What the exercise asks:
Search the material below for the string "overlaid" and extract each line that has it.

Exercise inputs:
BEGIN

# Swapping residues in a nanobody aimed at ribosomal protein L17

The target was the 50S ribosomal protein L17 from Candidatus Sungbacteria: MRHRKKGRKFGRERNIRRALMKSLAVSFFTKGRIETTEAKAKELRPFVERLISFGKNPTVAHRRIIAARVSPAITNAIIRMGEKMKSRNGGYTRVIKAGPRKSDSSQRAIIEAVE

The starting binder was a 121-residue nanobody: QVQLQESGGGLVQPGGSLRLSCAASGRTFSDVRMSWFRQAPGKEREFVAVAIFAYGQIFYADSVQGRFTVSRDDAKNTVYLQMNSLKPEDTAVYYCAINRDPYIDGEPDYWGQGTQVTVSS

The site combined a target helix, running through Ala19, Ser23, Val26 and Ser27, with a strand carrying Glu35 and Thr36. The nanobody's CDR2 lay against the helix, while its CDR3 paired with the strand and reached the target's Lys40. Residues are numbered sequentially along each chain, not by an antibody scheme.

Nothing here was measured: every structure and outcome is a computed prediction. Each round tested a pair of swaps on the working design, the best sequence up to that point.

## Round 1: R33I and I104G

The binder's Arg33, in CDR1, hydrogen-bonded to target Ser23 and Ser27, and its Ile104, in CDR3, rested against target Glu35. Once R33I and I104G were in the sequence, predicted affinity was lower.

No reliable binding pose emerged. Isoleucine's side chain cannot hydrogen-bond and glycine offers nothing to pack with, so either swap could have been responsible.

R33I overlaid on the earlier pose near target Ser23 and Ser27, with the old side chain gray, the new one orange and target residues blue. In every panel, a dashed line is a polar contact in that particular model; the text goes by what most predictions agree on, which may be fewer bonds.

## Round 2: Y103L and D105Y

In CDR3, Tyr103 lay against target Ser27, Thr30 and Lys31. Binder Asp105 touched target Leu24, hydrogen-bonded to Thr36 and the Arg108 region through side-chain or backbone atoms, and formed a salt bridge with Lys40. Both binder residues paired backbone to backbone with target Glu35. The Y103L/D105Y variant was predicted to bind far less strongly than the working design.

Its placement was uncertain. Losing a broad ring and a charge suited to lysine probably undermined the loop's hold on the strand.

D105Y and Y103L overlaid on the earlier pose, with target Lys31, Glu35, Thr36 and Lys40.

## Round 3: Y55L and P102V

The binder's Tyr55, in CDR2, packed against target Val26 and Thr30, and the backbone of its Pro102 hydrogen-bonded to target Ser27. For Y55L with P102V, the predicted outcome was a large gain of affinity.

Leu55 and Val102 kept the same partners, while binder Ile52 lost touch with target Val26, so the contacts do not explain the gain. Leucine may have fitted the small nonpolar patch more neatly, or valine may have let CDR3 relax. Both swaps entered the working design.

END

Your response:
R33I overlaid on the earlier pose near target Ser23 and Ser27, with the old side chain gray, the new one orange and target residues blue. In every panel, a dashed line is a polar contact in that particular model; the text goes by what most predictions agree on, which may be fewer bonds.
D105Y and Y103L overlaid on the earlier pose, with target Lys31, Glu35, Thr36 and Lys40.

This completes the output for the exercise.